The power supply is composed of a high voltage transformer, a rectifier, and control circuitry. It supplies a well-regulated high-voltage DC potential and current to the X-ray tube. The voltage knob on the power supply goes up to 50 kV (kilovolts, 50,000 volts), its maximum rating, but never exceed 45 kV. The current gauge goes up to 100 mA (milliamperes), the power supply limit is 60 mA, but never exceed 40 mA. Normally run the instrument at 45 kV and 40 mA, which is 1800 W.

To give you some idea why higher power might damage the tube, think of the line focus on the copper anode. It is 0.4 mm by 12 mm, an area of 4.8 mm2. Running at 1800 W, the power density on the line focus is 375 W/mm2, or 375 MW/m2, or roughly six times the radiant power density at the sun’s surface. Cooling water on the back of the anode carries away the excess heat, but only to a point.

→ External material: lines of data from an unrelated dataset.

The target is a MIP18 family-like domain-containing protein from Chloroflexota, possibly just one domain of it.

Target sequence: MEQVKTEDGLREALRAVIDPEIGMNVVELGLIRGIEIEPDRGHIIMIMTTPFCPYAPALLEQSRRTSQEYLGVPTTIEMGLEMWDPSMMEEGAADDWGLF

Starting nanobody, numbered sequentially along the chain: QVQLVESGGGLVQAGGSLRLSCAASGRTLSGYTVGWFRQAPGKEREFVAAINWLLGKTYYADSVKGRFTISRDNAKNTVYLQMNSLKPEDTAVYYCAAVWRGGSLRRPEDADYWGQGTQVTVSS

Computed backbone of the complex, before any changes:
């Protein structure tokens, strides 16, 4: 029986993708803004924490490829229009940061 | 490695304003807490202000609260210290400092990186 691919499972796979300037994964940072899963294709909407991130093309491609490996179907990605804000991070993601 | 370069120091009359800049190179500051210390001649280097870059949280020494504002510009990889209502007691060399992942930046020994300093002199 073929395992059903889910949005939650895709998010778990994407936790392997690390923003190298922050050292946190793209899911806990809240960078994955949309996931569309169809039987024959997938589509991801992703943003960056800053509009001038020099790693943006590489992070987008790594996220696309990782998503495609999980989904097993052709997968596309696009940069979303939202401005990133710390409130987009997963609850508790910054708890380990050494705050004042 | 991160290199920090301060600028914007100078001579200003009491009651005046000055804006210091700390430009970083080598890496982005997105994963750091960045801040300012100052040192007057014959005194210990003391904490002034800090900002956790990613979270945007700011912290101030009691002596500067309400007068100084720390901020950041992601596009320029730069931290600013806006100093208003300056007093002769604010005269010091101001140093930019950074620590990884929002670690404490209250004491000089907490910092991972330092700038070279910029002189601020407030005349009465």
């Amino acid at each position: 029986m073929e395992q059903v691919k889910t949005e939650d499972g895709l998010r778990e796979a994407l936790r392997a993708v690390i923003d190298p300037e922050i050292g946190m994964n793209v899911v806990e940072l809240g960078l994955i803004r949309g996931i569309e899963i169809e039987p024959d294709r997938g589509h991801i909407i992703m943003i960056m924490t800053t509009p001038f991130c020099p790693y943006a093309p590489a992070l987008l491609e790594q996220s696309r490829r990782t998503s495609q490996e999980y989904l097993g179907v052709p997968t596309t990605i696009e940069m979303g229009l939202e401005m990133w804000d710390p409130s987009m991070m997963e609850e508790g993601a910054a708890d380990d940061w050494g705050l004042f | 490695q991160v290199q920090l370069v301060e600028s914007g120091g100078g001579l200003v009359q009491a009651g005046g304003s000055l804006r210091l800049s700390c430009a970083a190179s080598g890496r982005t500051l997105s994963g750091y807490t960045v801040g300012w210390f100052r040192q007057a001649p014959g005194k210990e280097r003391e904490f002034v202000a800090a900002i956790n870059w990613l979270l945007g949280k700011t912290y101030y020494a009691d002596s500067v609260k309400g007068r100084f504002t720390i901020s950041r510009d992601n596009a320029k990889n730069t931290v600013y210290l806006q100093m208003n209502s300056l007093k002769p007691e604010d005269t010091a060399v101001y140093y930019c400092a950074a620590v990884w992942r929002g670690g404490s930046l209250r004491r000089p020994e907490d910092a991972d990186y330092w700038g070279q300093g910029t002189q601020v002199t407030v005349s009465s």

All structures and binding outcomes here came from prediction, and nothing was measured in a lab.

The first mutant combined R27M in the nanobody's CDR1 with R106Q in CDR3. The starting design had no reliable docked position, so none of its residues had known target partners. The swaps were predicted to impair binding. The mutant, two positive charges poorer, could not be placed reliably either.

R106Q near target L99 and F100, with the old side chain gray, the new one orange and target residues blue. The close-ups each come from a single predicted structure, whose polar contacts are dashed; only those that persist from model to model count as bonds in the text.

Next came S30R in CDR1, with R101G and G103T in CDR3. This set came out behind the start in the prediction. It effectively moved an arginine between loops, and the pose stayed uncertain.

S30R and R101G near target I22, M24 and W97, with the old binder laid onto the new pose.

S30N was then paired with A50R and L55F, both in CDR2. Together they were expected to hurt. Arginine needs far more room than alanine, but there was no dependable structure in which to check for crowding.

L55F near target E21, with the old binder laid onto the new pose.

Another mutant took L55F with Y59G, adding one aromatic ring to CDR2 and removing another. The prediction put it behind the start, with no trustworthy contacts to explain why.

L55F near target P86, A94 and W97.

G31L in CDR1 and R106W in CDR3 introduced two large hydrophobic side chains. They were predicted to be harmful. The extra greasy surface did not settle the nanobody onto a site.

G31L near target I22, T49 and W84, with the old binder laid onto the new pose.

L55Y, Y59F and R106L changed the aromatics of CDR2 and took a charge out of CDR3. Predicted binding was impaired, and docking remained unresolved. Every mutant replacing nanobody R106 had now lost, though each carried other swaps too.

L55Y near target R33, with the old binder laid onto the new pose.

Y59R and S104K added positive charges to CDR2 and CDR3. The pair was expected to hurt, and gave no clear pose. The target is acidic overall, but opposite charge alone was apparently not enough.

The goniometer is the device that holds and moves the sample and the X-ray detector. The tube doesn’t move. A line between the middle of the sample and the X-ray tube anode is at a 6° angle to the anode surface (X-ray takeoff angle). During a scan, the sample rotates about an axis parallel to the line focus on the target, at a rate measured in X°Θ/minute. The detector rotates about the same axis at a rate of 2X°Θ/minute. As a result, the angle of incidence of X-rays to the sample plane, and the angle of diffraction of X-rays to the detector, are always equal. As a technical note, sample characteristics, such as surface roughness, become very important at low 2Θ angles, making 1 or 2°2Θ a practical routine limit for most samples.

Our goniometer has an automatic divergence slit that widens as the 2Θ angle increases. This allows the sample area illuminated by X-rays to remain constant at all 2Θ angles. This allows scans to be done at low 2Θ angles without having to change slits.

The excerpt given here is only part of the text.